#### Exercise data
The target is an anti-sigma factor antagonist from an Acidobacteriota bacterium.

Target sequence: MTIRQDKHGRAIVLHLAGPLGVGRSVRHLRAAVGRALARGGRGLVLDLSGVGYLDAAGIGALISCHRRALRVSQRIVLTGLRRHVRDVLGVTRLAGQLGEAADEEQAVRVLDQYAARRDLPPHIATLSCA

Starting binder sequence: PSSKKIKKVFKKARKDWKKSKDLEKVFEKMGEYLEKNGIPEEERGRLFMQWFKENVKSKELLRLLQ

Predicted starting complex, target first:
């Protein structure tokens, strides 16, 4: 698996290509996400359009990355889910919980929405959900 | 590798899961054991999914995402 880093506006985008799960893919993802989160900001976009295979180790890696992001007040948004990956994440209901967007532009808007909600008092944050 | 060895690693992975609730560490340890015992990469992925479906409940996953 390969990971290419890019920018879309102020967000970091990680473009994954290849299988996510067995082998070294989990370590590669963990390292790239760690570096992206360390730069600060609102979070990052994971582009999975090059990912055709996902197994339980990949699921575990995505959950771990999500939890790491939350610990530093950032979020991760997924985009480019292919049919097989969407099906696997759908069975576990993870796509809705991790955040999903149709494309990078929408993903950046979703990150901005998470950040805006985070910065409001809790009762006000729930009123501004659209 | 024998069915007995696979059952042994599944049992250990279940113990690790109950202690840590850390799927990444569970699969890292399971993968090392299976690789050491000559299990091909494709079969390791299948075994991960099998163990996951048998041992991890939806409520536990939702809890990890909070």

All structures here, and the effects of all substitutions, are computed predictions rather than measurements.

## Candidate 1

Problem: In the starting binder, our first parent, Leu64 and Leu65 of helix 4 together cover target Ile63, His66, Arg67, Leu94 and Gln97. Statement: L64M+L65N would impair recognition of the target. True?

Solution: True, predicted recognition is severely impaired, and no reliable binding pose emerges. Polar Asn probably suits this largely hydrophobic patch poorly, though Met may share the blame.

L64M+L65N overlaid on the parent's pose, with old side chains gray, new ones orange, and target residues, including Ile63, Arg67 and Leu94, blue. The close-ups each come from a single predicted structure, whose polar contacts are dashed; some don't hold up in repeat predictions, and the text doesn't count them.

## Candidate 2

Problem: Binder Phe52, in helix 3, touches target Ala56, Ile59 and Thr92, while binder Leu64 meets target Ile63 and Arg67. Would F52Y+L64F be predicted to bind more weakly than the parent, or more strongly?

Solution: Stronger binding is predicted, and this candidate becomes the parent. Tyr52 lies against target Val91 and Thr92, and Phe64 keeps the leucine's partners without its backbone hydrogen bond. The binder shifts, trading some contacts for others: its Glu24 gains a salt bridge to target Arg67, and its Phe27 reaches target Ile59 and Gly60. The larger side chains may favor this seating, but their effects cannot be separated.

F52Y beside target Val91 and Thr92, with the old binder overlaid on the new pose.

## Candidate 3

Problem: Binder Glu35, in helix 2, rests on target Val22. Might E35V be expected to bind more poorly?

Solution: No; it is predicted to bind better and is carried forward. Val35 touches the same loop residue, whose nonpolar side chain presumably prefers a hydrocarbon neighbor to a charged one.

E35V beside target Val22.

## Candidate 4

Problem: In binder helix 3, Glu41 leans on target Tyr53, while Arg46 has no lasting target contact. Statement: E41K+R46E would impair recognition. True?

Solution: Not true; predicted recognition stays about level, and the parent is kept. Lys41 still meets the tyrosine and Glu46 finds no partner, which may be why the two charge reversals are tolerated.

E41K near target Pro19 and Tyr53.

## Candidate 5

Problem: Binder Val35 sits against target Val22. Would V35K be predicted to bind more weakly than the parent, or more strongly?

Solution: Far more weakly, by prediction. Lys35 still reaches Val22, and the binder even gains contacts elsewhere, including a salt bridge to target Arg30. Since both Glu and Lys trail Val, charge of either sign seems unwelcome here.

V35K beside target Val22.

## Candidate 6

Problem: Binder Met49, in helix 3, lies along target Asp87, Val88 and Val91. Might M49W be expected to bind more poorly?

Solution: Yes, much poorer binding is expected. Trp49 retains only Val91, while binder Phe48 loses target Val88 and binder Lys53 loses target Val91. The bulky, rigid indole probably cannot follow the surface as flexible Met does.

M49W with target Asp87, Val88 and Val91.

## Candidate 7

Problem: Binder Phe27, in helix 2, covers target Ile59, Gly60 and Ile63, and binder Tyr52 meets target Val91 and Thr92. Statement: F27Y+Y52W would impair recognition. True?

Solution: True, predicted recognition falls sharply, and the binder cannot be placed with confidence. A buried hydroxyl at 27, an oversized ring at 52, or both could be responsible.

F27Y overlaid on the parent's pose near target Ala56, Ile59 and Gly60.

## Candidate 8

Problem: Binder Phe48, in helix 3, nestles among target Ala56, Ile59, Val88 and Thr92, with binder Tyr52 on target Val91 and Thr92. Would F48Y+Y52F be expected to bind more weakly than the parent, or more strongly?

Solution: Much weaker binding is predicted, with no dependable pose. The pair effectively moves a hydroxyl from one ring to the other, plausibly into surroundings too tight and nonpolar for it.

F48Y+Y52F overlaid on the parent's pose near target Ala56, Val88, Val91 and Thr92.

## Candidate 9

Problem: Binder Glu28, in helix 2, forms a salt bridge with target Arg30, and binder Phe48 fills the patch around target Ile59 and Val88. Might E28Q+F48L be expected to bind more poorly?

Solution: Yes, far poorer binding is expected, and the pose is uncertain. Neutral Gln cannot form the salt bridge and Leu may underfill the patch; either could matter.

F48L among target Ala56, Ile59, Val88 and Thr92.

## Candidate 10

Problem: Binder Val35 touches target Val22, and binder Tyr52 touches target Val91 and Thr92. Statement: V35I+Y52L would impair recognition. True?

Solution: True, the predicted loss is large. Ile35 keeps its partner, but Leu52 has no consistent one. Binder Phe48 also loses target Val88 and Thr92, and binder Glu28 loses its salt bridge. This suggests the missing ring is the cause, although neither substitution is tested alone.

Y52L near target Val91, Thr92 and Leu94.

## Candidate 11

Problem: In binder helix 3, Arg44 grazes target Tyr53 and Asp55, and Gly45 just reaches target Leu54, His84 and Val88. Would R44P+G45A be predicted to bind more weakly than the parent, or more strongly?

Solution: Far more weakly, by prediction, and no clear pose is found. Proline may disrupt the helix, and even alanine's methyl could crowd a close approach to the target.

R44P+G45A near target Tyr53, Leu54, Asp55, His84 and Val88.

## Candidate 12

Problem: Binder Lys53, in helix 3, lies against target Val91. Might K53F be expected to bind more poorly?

...

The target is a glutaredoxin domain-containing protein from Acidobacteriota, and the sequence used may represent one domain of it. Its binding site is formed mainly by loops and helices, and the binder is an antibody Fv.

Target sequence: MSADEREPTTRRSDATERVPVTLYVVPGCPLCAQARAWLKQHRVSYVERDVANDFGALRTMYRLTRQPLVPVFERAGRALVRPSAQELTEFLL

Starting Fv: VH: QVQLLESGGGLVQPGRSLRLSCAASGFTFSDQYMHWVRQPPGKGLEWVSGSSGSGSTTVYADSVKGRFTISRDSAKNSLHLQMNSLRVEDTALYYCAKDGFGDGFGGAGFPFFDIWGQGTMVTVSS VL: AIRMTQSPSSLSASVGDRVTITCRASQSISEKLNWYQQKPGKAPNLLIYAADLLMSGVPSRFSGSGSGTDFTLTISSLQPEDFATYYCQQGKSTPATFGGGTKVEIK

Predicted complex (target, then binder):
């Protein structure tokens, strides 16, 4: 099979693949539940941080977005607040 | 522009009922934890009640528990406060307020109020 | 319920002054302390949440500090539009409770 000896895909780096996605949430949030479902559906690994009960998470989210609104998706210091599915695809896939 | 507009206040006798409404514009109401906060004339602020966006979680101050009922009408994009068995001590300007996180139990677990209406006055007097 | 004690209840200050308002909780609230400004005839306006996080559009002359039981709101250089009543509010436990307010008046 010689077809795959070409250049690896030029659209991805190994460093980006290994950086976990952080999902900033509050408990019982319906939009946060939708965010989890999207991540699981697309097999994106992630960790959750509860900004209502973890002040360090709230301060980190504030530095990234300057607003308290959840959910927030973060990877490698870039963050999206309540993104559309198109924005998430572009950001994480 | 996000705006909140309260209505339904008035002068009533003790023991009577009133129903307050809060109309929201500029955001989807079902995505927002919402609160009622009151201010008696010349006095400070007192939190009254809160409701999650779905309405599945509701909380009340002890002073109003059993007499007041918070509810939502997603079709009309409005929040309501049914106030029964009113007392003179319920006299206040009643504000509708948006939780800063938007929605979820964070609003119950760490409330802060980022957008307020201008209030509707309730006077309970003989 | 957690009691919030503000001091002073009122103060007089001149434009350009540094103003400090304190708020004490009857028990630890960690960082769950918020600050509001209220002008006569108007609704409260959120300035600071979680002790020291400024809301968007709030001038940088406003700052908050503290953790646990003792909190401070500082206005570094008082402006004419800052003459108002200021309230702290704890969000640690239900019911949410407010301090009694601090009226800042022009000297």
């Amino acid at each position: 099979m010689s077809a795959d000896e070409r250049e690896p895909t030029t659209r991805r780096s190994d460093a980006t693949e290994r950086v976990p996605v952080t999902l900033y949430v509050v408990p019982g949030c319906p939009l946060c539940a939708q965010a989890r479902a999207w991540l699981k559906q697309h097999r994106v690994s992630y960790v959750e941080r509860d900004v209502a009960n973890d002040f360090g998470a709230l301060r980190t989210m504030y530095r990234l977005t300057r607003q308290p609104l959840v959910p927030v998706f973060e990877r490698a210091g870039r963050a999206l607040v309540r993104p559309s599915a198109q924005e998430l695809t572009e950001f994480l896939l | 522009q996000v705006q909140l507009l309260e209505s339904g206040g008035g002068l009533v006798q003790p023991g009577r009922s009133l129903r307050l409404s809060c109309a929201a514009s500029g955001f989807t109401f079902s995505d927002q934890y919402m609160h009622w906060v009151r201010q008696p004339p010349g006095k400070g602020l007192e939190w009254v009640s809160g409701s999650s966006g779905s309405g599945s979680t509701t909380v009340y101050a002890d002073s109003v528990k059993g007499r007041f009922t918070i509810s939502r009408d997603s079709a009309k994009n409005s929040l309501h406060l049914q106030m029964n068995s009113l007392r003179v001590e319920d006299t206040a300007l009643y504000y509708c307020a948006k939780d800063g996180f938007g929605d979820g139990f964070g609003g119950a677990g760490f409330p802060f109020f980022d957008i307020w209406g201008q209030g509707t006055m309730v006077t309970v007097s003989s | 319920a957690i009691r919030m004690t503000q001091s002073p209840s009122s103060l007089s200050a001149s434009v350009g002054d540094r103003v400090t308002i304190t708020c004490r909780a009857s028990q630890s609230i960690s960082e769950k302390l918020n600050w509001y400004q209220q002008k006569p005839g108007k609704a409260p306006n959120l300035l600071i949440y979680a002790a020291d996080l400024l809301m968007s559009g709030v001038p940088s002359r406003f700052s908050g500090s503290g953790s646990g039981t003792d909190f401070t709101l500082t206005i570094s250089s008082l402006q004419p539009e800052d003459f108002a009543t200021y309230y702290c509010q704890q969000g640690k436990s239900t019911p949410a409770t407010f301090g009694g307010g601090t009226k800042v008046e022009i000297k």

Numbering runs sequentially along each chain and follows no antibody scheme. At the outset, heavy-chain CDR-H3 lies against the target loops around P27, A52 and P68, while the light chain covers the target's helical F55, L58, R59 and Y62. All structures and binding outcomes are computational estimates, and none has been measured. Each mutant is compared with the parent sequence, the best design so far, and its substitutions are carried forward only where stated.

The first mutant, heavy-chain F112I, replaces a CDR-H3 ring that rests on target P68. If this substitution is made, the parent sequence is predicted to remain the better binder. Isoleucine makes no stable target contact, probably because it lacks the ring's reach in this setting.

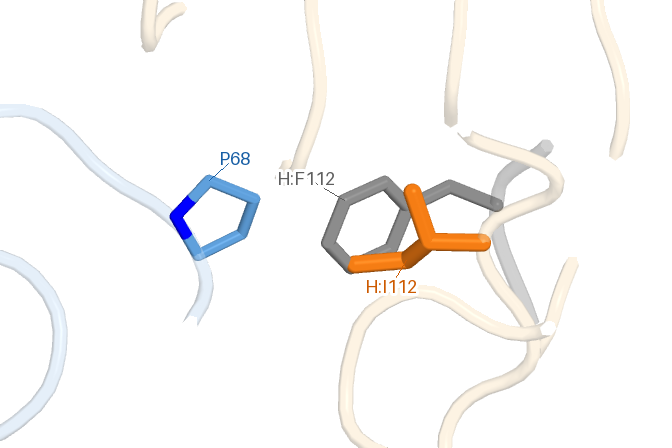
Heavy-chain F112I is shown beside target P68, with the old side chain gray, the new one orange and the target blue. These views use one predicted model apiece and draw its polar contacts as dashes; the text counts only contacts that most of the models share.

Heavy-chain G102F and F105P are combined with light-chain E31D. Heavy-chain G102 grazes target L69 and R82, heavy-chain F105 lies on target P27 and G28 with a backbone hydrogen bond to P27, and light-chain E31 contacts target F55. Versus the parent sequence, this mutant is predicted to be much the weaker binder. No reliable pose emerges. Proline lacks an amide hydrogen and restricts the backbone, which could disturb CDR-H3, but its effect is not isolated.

#### Exercise instructions
Look for the word "touches" in the listing above, and copy every line where you find it.

#### Answer space
Problem: Binder Phe52, in helix 3, touches target Ala56, Ile59 and Thr92, while binder Leu64 meets target Ile63 and Arg67. Would F52Y+L64F be predicted to bind more weakly than the parent, or more strongly?
Solution: No; it is predicted to bind better and is carried forward. Val35 touches the same loop residue, whose nonpolar side chain presumably prefers a hydrocarbon neighbor to a charged one.
Problem: Binder Val35 touches target Val22, and binder Tyr52 touches target Val91 and Thr92. Statement: V35I+Y52L would impair recognition. True?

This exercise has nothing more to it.